Saturday, February 15, 2020

Quarter 4 Reviews - 013 Adaptation - Old


013 Adaptation – Old

It would have been surprising indeed if I had disliked a dramatization of another Robert Westall novel, and indeed, I found this adaptation of The Stones of Muncaster Cathedral to be very well-made—and naturally, quite nastily scary.

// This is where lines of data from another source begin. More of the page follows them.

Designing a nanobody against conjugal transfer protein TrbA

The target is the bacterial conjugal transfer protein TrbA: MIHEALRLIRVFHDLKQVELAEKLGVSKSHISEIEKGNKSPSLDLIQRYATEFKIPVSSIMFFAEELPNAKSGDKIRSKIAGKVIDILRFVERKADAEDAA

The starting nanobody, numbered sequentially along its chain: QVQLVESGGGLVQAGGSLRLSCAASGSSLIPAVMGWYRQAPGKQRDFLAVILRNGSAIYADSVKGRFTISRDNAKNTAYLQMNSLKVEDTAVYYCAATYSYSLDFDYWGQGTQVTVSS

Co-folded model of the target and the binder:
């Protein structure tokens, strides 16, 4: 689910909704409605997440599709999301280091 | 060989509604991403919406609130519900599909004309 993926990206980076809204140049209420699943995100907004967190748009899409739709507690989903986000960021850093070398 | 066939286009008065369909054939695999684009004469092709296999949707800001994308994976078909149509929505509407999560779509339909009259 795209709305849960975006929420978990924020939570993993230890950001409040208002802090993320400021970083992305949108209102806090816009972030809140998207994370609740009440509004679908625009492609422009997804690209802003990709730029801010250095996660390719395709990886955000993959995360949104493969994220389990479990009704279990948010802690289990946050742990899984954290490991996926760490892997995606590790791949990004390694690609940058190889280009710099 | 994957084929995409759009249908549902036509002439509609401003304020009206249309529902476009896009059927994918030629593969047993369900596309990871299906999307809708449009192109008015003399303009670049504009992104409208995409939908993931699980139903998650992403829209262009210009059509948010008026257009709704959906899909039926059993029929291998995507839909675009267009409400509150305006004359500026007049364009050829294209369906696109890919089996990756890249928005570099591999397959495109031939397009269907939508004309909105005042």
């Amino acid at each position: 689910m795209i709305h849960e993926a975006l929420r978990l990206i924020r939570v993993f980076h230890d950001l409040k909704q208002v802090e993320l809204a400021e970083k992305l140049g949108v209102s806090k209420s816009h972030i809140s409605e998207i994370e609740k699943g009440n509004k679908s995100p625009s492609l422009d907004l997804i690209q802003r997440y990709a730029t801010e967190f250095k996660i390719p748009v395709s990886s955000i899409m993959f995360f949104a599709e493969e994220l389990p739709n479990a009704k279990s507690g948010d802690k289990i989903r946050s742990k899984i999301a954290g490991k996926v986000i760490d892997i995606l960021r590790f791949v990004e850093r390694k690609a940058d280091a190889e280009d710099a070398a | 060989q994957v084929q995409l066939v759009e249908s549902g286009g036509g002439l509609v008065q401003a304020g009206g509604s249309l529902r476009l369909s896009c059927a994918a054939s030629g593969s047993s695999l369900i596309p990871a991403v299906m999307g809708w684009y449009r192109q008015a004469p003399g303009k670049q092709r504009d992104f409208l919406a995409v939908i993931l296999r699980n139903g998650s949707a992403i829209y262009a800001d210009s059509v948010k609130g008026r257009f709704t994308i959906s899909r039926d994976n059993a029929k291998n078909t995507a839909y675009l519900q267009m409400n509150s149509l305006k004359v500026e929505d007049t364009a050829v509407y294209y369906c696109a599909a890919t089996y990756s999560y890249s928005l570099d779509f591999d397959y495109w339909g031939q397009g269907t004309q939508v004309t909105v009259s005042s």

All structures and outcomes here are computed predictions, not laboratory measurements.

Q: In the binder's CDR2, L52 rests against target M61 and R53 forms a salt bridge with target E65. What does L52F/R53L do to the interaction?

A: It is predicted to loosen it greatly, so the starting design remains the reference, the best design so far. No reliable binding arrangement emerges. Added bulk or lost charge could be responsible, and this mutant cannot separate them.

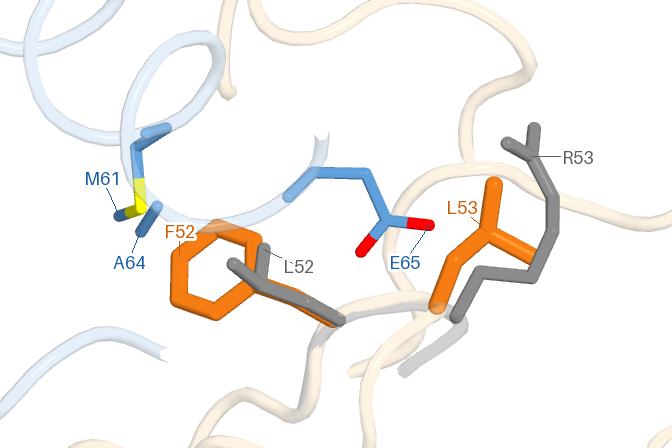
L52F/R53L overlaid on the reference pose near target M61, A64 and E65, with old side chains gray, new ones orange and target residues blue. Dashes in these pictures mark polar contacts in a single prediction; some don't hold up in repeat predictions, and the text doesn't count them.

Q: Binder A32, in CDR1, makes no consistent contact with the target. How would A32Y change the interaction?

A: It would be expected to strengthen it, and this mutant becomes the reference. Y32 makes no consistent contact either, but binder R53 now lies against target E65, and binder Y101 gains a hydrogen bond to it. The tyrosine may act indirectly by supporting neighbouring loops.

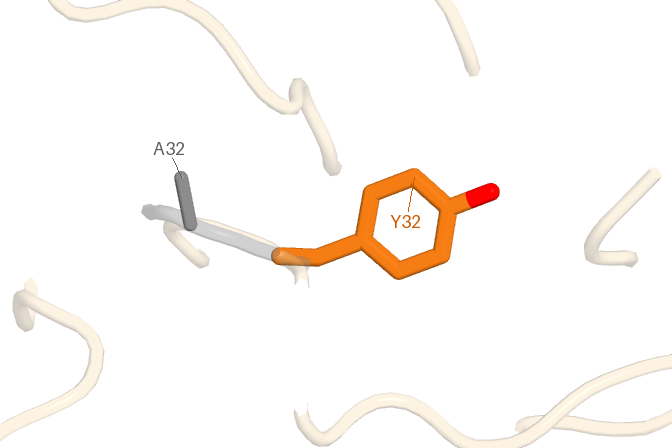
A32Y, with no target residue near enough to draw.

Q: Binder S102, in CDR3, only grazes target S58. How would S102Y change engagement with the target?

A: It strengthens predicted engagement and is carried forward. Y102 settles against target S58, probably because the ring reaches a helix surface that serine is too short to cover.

I think it’s safe to say it’s set in the 1980s or early 1990s in the fictional Muncaster, a northern town, where Joe Clarke (Peter Meakin) comes from a family of steeplejacks, whose firm has been hired to tidy up the towers of Muncaster Cathedral.  There’s one tower in particular with a sinister reputation.  The drama is framed very well in a non-chronological narrative, with skeptical police sergeant Allardyce (Terry Molloy) interviewing Joe in the middle of the mysterious events after a child has leapt to his death from the sinister tower.  Joe, Allardyce, and historian Reverend Morris (the particularly excellent John Webb) eventually team up to try to thwart the forces of evil.  The only thing I didn’t like in this story (and sad to say, it’s a feature of Westall’s work) was the wholly secondary presence of the only female character, Barbara Clarke (Sunny Ormonde), defined solely in her role as hysterical wife and mother.  The Stones of Muncaster Cathedral also starred David Holt, Tim Black, Richard Mitchley, Gillian Goodman, Zita Sattar, and Anthony Peddlar.  It was directed by Rosemary Watts and broadcast originally in 1996.